Lo mismo pienso yo. Contenido del libro, escrito por la italiana Constanza Miriano y con gran éxito en su país, es perfectamente detestable, obsoleto y contrario a la igualdad esencial de los seres humanos. Como su propio título indica, responsabiliza enteramente a la mujer de la felicidad del matrimonio, recomendándole eso, que sea sumisa, dulce, obediente y siempre dispuesta a someterse al marido. Un disparate, vamos, que reincide en una tradición secular de misoginia que la Iglesia católica sólo ahora empieza a cuestionar.
Lo que sostiene la Fiscalía granadina es que fomentar esta imagen cavernícola de la mujer y de las relaciones hombre-mujer merece todo tipo de reproches, menos el pretendido por los denunciantes, que era el reproche penal.
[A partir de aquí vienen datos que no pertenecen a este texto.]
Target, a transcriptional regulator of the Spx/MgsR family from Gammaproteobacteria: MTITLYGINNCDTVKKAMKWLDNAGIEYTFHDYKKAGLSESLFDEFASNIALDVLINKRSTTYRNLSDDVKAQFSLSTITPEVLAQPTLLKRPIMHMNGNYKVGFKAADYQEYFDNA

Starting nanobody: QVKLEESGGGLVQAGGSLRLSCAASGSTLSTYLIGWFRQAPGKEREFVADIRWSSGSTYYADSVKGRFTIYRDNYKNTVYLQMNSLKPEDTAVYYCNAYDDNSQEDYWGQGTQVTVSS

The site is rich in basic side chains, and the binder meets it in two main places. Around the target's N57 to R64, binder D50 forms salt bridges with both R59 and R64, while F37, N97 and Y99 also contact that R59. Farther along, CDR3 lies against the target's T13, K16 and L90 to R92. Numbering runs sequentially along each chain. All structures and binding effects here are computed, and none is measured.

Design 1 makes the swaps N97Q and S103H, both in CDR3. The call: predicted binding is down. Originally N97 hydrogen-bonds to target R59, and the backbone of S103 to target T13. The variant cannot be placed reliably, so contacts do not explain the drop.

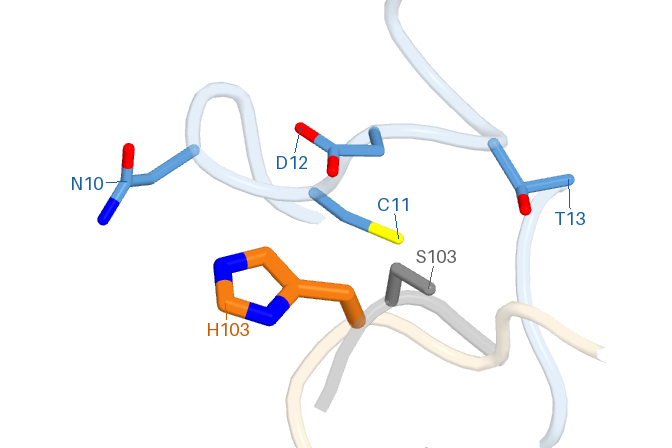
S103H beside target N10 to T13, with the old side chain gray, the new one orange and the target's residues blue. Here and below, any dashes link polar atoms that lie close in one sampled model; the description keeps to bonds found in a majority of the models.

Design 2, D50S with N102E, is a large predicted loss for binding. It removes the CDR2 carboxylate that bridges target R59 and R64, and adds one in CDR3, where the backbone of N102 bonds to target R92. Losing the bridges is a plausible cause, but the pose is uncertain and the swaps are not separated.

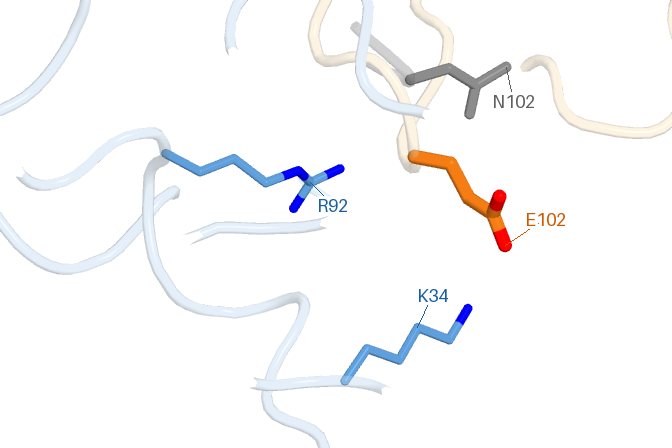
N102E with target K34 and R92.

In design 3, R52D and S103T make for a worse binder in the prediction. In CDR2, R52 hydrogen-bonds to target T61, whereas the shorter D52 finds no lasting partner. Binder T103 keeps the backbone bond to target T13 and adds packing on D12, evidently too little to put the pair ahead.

No hay delito en esta filosofía de la inferioridad de la mujer. De la búsqueda deliberada de su voluntario papel subordinado y dependiente no se desprende necesariamente una incitación a agredirla, aunque eso pueda coincidir con lo que tienen también en el cerebro muchos maltratadores. Con toda sinceridad, no veo yo que si un marido apalea o mata a su esposa lo haga por que ella no ha hecho caso del libro de marras y no le ha demostrado la sumisión esperada.
Cuando la masoquista Constanza Miriano escribe las barbaridades que escribió lo hace en uso de su derecho a la libertad de expresión (que incluye también la expresión de las cosas que no nos gustan) y cuando el lamentable arzobispo de Granada se lo publicó lo hace en defensa de su rancia concepción de la mujer y de la familia. A mí me repelen los dos, la escritora y el arzobispo, pero no los veo como delincuentes. Defiendo su libertad de expresión, que vale igual que la mía cuando los critico en esta columna.
Si se les aplicara el Código Penal por el modelo de mujer que pretenden, habría que prohibir una buena parte de las grandes obras de la literatura, el cine y el teatro de todos los tiempos, que son auténticamente denigrantes para ella. Muchas, creadas precisamente por mujeres.